Tourism dipped significantly after the Sept. 11 attacks. Hotels dropped their prices to an average $198 per night in 2002, and the city drew millions fewer tourists than it had two years earlier.

Yet, the crisis prompted a national outpouring of love for the damaged city that may have helped fuel a comeback.

"I think people, for the first time, saw New Yorkers unfiltered," said Christyne Nicholas, president of NYC & Company, the city's convention and visitor's bureau.

"A lot of the stereotypes went away after Sept. 11 of us being rude and obnoxious and unwelcoming," she said. "For the first time, our police officers and our firefighters were a tourist attraction."

There has also been a nationwide recovery. Hotel prices across the country fell after the terror attacks, but grew 4 percent in 2004 and about 5 percent in 2005, according to Smith Travel Research. The average U.S. hotel room now costs $90.80.

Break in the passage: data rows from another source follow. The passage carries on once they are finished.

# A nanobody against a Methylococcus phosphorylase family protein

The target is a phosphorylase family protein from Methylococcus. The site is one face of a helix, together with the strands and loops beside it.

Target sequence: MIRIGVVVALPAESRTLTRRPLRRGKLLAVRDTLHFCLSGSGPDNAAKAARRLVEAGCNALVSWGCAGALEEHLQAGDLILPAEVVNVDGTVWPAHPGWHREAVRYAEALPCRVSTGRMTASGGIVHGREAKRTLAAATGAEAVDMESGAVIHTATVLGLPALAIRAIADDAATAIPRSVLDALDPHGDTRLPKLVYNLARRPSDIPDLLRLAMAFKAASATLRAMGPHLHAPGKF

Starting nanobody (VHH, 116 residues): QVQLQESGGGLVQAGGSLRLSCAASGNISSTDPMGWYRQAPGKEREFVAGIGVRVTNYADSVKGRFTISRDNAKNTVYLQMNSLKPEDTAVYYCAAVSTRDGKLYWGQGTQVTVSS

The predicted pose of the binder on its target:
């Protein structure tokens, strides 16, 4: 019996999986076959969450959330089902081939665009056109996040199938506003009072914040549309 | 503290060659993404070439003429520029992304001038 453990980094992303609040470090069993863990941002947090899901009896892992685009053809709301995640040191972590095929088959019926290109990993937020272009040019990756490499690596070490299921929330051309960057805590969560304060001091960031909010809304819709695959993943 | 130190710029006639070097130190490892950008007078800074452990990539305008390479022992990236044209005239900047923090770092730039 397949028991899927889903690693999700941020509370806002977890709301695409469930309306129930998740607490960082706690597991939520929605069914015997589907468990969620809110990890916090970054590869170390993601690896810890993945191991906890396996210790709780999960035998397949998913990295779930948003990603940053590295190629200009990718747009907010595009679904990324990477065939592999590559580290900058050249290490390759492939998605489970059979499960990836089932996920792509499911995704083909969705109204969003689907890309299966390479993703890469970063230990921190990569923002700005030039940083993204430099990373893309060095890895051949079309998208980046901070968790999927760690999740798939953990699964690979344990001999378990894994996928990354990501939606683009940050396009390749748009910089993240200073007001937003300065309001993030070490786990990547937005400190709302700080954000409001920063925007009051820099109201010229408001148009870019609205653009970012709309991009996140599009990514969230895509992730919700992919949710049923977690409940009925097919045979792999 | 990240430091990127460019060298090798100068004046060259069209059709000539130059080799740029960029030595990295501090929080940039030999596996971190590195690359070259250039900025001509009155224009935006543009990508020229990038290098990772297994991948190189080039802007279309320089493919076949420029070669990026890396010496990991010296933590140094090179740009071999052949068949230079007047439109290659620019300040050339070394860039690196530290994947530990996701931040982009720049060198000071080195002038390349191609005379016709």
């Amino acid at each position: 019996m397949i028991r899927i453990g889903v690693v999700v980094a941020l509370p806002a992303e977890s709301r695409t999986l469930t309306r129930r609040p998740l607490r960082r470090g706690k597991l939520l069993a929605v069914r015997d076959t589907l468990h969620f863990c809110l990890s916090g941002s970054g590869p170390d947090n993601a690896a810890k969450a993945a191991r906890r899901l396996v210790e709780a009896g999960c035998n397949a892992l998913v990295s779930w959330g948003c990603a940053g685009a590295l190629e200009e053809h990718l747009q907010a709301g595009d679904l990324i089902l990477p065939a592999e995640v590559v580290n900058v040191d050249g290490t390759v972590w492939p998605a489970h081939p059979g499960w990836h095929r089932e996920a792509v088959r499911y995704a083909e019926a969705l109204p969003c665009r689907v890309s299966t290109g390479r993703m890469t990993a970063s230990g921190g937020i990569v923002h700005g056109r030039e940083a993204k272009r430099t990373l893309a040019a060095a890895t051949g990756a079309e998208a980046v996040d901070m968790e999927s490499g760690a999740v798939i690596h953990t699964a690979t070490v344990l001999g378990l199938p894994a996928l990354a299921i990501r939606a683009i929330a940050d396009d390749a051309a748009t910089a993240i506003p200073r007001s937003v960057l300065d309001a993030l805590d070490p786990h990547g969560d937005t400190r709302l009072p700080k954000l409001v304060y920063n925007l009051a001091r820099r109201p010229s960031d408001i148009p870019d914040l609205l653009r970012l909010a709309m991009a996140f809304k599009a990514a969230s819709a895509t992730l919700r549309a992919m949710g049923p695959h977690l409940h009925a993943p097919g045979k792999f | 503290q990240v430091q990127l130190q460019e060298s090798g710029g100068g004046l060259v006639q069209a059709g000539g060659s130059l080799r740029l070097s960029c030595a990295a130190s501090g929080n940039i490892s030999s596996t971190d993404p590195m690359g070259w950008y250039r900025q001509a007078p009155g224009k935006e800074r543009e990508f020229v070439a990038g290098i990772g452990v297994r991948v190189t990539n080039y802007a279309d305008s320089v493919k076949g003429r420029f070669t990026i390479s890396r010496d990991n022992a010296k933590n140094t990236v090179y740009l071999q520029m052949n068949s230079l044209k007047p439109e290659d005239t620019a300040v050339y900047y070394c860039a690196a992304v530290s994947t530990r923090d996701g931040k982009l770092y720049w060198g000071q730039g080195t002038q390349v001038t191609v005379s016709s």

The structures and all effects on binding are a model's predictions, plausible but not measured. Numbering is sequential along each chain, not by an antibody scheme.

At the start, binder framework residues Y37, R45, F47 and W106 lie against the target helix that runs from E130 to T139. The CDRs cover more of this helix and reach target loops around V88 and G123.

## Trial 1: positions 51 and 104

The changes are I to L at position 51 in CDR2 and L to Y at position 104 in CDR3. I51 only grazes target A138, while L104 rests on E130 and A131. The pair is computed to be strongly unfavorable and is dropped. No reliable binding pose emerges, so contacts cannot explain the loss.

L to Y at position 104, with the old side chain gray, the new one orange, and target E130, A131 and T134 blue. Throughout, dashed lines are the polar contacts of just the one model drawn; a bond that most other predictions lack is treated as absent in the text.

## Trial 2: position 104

In New York, simple laws of supply and demand may have made a difference too.

In recent years, the city's ultrahot real estate market has prompted a rash of conversions of old hotels into luxury condominiums.

The number of hotel rooms in Manhattan has dwindled by about 1,500 in the past two years, officials said.

Some relief may be on the way. About 5,000 rooms are expected to open in the city in the coming years, mostly at medium-priced chain hotels being constructed slightly off the beaten path.

For those travelers on a tight budget, now may be the time to visit. Prices will drop significantly in the next few months as winter sets in and holiday visitors clear out.